Governo exclui Superior da vacinação prioritária

Todos os docentes, investigadores e pessoal não docente estão excluídos do plano de vacinação prioritário, ao contrário do que vai acontecer para o Básico e Secundário. Mais uma vez o Ensino Superior foi esquecido pelo Governo, sendo já inúmeras as vezes em que é revelado o desrespeito pelos docentes do Superior. Desde o início da pandemia, em todos os momentos temos registado uma ausência total de esclarecimentos ou de referências ao setor tanto por parte da ministra da Saúde como do ministro da Ciência, Tecnologia e Ensino Superior. Recordamos que, em Portugal, cerca de 63% dos docentes do Superior público e privado têm entre 40 e 60 anos e cerca de 15% mais de 60 anos (dados da DGEEC referentes a 2018/19), sendo um dos países da União Europeia com a maior fatia de docentes envelhecidos. Voltamos a exigir, por isso, que tanto os docentes e investigadores como o pessoal não docente sejam incluídos no grupo prioritário de vacinação e que seja desenhado um plano nacional e uniforme de testagem massiva. Só assim é possível travar possíveis surtos nas instituições de ensino superior.

Avaliação de Desempenho e Pandemia

A pandemia que atravessamos trouxe profundas implicações ao trabalho dos docentes que, consequentemente, terão efeitos nos resultados da avaliação de desempenho. Mas os docentes não podem ser prejudicados num período em que tanto se empenharam, pessoal e profissionalmente, para encontrar as melhores soluções e manter os cursos a funcionar com os estudantes envolvidos em processos de ensino-aprendizagem. Por isso, o SNESup enviou hoje ao Conselho de Reitores (CRUP) e ao Conselho Coordenador dos Politécnicos (CCISP) uma proposta para que, nos resultados de avaliação de desempenho docente referentes a 2020, 2021 e 2022, nenhum colega fique com uma classificação final inferior à que lhe foi atribuída antes do início de pandemia.

Violação dos direitos de autor

Temos conhecimento que em algumas instituições de ensino superior têm sido criadas normas que violam o que está estipulado na lei, com o apropriamento da autoria do trabalho de docentes e investigadores.  Em nenhum caso os colegas devem aceitar estas situações e caso se confrontem com cenários em que os direitos sejam postos em causa devem denunciar ao SNESup e, eventualmente, recorrer ao apoio jurídico do sindicato. Todo o trabalho dos docentes e investigadores está protegido pela lei, através do Código do Direito de Autor.

Greve continua em vigor

O SNESup lembra que está em vigor a greve que permite o direito de resistência e de salvaguarda da saúde, à qual pode aderir qualquer docente ou investigador que se encontre a trabalhar sem a garantia das condições de segurança ou higiene. É o caso da exclusão na prioridade da vacinação ou de futuras falhas na testagem. Todos os docentes e investigadores das instituições públicas e privadas que regressem às atividades e aulas presenciais sem estarem vacinados ou testados podem, a qualquer momento, aderir à greve convocada pelo SNESup, caso entendam que correm risco de saúde.   
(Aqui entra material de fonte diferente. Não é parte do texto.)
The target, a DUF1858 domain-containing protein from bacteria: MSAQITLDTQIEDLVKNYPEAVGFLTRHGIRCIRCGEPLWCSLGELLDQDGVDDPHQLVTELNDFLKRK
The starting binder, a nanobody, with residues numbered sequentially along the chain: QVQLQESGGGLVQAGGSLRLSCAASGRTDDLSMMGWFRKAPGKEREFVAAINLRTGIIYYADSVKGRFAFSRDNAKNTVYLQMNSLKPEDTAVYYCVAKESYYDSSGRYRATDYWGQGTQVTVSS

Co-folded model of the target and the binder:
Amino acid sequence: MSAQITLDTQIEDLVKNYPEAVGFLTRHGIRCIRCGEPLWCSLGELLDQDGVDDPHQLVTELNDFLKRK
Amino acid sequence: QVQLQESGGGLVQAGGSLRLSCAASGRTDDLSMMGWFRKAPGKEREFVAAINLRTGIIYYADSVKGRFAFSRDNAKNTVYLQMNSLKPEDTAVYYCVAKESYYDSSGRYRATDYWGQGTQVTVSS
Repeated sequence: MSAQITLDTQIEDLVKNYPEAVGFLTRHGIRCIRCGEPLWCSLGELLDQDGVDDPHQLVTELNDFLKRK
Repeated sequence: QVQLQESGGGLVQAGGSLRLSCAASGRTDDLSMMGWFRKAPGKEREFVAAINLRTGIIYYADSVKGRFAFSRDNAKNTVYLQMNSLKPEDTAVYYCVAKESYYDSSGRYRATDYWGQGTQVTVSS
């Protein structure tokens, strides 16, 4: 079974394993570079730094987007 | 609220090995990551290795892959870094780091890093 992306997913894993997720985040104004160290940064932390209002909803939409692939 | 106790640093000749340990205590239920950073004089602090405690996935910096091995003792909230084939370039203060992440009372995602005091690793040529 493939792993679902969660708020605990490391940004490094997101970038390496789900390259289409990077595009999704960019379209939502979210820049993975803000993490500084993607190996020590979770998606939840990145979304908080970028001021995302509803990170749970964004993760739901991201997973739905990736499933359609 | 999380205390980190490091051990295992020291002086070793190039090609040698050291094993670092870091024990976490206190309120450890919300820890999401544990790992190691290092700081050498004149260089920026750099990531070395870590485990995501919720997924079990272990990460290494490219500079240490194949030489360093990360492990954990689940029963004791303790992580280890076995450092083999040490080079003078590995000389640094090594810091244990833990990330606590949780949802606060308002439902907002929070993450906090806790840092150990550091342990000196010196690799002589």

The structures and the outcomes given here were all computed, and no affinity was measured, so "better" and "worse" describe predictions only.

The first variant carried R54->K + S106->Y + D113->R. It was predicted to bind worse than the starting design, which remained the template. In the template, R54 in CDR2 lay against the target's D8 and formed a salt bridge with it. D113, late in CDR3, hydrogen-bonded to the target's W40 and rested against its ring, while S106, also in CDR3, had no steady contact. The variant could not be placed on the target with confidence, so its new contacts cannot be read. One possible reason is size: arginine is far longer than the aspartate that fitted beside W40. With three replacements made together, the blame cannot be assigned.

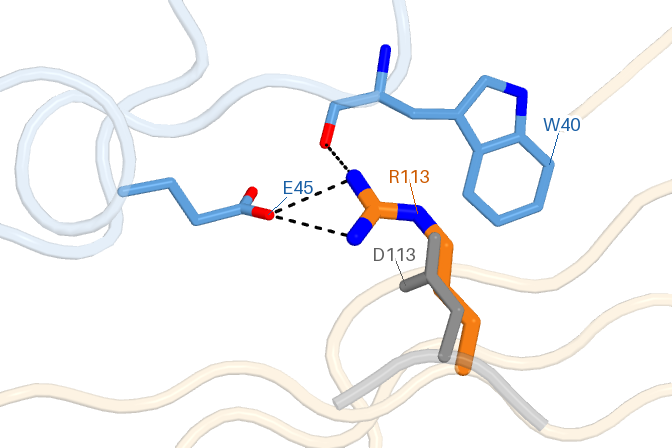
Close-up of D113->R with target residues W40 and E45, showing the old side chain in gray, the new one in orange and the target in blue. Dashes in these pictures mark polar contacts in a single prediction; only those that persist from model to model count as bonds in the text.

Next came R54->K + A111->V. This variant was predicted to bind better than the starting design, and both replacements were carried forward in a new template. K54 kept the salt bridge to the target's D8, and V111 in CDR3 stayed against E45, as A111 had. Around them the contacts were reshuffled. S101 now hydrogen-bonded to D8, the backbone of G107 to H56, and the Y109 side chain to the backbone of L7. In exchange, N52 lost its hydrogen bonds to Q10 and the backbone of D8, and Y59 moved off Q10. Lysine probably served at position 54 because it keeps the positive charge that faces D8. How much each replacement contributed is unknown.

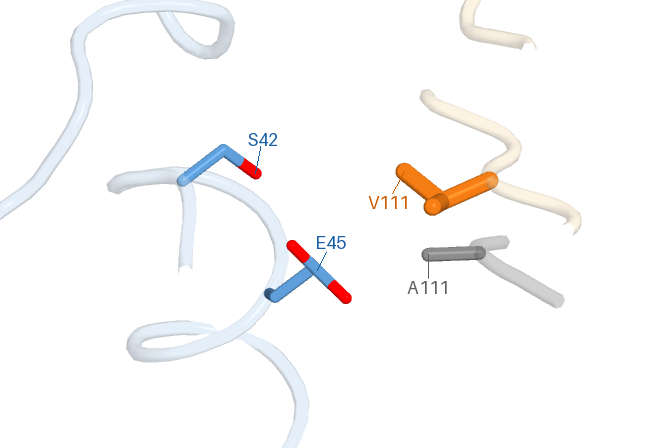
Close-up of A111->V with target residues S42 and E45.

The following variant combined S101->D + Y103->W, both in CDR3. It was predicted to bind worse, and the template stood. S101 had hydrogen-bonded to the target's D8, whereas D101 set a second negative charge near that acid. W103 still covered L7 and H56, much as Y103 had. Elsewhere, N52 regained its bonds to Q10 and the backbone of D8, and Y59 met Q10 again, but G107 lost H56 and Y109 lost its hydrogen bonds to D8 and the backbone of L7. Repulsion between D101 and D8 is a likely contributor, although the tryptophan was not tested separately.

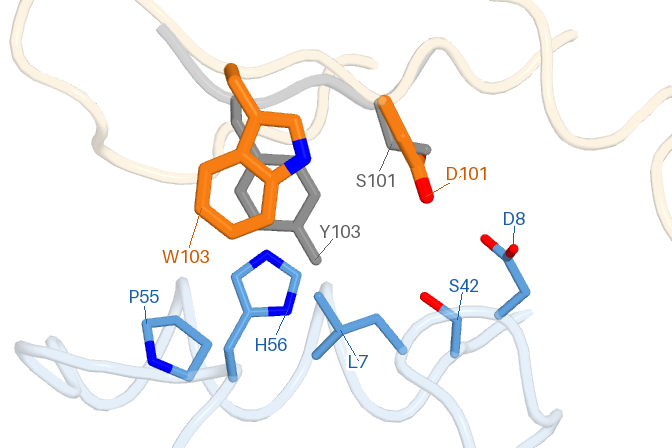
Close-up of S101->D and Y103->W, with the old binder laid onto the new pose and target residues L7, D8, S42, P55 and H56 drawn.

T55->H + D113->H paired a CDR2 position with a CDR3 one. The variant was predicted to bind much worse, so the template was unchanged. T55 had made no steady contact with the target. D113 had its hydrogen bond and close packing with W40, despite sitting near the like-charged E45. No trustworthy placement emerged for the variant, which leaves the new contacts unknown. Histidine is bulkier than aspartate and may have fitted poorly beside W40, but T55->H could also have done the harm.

Petição contra concurso da FCT

Relembramos que o SNESup lançou na semana passada uma petição para dar eco ao descontentamento generalizado que se vive entre os investigadores e para exigir que se cumpra a lei nos concursos lançados pela Fundação para a Ciência e Tecnologia. Até hoje, a iniciativa já recolheu mais de 600 assinaturas. Mas é vital que a adesão à petição e esta tomada de posição seja mais vincada, de forma a que o  assunto seja discutido no Parlamento. É essencial passarmos das palavras às ações. Perante o silêncio da FCT e da tutela do ministro Manuel Heitor, que ignoram a voz de uma das classes mais qualificadas do país, importa unirmo-nos para termos resultados.